Three leading medical specialists have found former president Jacob Zuma fit for trial, writes MedicalBrief. Their finding will fuel the controversy around Zuma’s earlier release from a 15-month jail sentence, contradicting the recommendation of a Correctional Services medical parole advisory board.

After being given access to Zuma’s medical records, the three state-appointed specialists — cardiologist Professor Andew Sarkin, assisted by the heads of gastric surgery and nephrology at Pretoria’s Steve Biko Academic Hospital and the University of Pretoria,  Professor Martin Brand and Dr Albert Muranda — deemed him fit to stand trial, according to an affidavit led by Advocate Billy Downer in the Pietermaritzburg High Court this week. Downer leads the prosecution team in the arms deal trial in which Zuma and French arms company Thales face numerous corruption and fraud charges.

Zuma was admitted to a private hospital the moment that he was admitted to Estcourt prison to serve a 15-month sentence imposed by the Constitutional Court, on the advice of his SA National Defence Force Military Health Service doctors. The sentence was for contempt of its ruling that he appear before the Zondo commission of inquiry into state capture.
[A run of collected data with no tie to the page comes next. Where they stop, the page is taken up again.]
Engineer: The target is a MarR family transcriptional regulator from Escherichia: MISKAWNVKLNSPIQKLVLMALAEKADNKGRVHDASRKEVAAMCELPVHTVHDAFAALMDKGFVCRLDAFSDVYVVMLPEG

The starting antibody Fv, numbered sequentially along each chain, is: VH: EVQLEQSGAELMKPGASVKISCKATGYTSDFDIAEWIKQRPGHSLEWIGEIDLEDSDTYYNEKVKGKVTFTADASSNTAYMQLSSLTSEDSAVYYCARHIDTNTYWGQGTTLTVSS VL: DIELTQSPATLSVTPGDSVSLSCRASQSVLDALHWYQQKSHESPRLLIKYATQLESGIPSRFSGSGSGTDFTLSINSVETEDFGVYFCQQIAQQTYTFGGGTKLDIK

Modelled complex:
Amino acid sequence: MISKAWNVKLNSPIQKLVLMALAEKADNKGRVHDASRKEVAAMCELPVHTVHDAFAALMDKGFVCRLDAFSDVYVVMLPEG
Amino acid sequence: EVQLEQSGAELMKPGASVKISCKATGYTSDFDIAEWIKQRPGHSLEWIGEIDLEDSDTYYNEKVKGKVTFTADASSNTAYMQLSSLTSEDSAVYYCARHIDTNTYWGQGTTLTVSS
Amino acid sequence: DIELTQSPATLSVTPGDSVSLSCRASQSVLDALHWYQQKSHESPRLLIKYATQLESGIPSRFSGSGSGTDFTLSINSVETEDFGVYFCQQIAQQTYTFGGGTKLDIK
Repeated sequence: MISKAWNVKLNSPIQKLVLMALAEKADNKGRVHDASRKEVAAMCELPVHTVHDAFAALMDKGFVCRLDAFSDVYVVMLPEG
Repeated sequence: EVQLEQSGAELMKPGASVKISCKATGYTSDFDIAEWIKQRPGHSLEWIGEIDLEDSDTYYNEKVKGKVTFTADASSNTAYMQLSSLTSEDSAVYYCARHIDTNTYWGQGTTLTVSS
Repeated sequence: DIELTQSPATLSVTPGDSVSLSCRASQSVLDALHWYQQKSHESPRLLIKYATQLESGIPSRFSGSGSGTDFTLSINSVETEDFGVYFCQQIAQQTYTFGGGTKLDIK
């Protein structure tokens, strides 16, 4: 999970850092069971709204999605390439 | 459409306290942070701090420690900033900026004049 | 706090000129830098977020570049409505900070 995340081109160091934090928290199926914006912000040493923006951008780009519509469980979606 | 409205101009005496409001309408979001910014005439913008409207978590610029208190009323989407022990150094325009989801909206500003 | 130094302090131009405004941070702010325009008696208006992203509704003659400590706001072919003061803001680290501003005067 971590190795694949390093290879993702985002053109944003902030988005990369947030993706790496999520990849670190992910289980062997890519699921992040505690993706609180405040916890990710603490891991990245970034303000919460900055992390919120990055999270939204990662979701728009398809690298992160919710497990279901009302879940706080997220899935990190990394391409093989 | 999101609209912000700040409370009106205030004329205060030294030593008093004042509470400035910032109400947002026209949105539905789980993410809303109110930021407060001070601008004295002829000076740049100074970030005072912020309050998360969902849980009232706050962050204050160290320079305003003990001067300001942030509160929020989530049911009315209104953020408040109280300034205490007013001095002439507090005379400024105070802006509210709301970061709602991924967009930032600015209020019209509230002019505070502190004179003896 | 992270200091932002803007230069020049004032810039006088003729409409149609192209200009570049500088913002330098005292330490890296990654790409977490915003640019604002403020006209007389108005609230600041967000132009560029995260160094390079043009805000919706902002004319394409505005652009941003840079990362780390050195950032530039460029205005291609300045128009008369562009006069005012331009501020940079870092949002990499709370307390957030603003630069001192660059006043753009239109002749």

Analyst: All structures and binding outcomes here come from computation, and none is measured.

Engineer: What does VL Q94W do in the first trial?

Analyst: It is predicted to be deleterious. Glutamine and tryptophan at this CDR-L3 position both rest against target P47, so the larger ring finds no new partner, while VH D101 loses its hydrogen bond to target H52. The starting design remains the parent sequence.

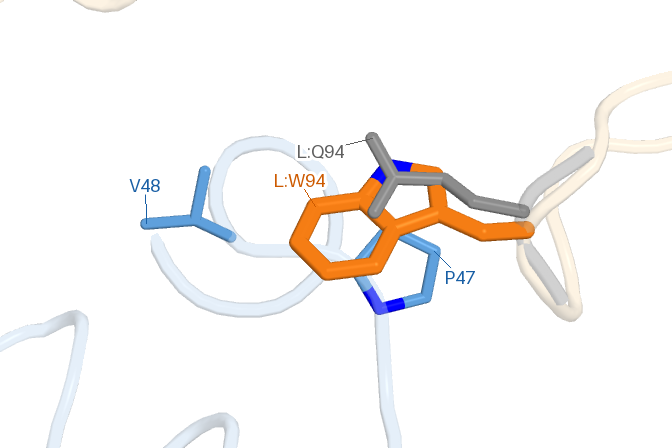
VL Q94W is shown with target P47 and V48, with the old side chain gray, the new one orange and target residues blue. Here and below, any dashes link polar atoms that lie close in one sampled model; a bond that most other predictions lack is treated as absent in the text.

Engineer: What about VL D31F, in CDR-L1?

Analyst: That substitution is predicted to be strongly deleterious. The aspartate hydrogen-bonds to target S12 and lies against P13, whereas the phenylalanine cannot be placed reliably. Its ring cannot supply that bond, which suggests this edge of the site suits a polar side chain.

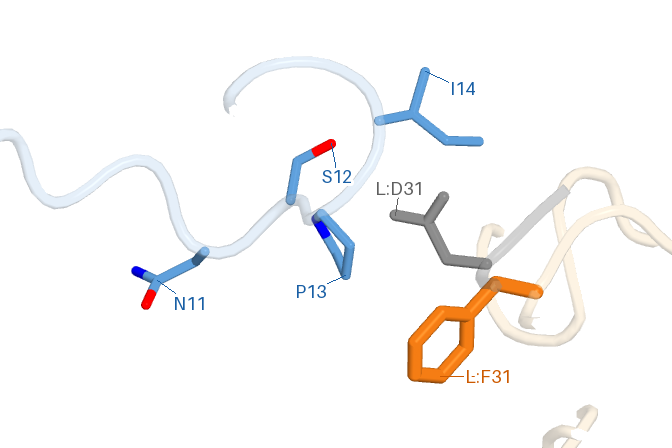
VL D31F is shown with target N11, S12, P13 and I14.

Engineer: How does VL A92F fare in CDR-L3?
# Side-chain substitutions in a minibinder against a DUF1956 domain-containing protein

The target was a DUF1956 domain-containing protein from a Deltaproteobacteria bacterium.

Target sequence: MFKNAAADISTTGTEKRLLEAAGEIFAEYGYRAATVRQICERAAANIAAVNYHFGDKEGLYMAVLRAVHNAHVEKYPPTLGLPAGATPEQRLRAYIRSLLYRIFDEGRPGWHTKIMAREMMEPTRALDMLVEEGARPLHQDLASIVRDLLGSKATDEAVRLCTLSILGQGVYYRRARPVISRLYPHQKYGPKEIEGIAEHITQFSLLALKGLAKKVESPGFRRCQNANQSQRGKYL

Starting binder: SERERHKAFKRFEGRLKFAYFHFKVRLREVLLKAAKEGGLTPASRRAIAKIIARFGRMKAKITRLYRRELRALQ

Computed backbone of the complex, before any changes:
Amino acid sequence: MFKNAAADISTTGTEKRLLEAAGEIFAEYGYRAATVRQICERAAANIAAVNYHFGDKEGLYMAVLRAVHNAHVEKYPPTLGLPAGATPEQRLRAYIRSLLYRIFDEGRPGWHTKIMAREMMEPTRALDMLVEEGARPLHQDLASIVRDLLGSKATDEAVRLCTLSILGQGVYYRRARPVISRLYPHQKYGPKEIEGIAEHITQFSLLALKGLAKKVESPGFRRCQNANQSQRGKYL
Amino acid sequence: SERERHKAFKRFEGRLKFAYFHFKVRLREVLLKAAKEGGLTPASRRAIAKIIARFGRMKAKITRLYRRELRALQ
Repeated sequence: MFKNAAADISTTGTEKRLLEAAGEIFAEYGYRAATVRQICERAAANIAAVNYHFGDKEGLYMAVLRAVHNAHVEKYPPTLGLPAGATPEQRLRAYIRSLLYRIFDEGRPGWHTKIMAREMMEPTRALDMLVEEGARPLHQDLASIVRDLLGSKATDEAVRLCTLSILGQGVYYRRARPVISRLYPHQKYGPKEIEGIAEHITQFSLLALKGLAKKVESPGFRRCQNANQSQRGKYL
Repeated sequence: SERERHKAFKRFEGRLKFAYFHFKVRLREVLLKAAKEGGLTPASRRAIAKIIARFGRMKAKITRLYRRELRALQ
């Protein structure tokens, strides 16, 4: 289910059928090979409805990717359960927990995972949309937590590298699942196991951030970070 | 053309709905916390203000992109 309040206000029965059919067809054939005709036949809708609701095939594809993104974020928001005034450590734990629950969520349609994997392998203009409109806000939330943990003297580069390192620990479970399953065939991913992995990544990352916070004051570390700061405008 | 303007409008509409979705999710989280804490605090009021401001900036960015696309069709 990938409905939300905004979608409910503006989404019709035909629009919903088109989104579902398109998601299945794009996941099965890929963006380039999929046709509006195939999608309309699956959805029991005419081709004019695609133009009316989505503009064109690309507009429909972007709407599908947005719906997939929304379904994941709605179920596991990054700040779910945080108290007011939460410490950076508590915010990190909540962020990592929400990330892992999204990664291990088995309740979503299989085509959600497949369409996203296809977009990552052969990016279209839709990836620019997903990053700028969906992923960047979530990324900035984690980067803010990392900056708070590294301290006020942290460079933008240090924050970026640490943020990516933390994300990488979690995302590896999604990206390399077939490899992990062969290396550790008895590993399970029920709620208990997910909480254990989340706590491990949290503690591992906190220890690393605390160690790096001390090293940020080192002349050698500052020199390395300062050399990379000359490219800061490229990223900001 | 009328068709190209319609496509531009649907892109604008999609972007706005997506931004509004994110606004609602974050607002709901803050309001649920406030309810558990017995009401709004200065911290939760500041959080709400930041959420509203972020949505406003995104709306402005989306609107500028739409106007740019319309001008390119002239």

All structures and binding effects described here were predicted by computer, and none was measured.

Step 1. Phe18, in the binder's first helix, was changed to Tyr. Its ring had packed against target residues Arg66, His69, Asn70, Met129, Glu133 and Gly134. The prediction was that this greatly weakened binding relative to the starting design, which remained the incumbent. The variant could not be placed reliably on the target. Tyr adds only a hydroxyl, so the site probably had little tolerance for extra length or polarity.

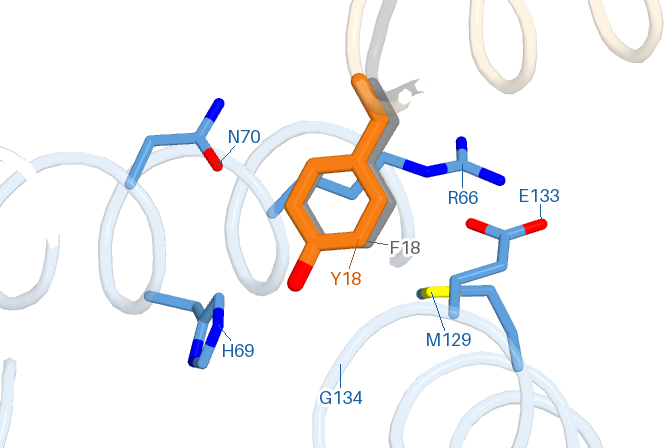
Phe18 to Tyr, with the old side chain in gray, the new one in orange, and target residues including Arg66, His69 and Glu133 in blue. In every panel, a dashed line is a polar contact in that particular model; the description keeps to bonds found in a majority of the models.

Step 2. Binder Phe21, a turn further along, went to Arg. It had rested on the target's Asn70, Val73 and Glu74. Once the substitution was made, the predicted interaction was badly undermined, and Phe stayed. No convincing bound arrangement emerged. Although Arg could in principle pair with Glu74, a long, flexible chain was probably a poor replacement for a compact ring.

On 5 September, Zuma was released on medical parole because of his apparently deteriorating medical condition by the National Commissioner of Correctional Services, Arthur Fraser, contrary to the recommendations of his own medical parole advisory board.

On 6 September, Zuma was admitted to a Pretoria hospital for “extensive medical evaluation and care” to do with his “medical condition”, which required an “extensive emergency procedure”. The procedure had allegedly been delayed for 18 months because of “compounding” legal matters and his incarceration.

In his affidavit, Downer says that Zuma’s doctors and the State-appointed team had what was described in the affidavit as a “collegial and open” and comprehensive discussion about Zuma’s state of health between the team nominated by the National Prosecuting Authority and the doctors who have been treating Zuma since the early days of his imprisonment for contempt.

The NPA’s experts were not allowed to examine Zuma, but were promised his medical records. The teams were attempting to reach some sort of consensus on his health.

Earlier, Zuma’s attorney Bethuel Thusini  accused Downer of leaking documents about the former president's health to a journalist and “unlawfully” sending Sarkin to examine Zuma, reports SowetanLIVE. While Thusini conceded that Judge Piet Koen had ordered that the state could appoint its own medical experts to examine him, this was on the basis that Zuma’s medical team would first provide a comprehensive medical report for the NPA to formulate an opinion.

In his affidavit, Downer denied all allegations, saying the State had not received the comprehensive medical report on time, and then Zuma’s doctors did not initially provide all of his medical records. Based on what they did get, Sarkin, Prof Martin Brand, a gastric surgeon, and Dr Albert Muranda, a nephrologist, concluded in a report dated 14 September that Zuma was medically to stand trial.

Regarding the leaking of “confidential information”, Downer says the initial medical report was “general”, and only referred to Zuma’s “condition” and that it would take six months for him to recover.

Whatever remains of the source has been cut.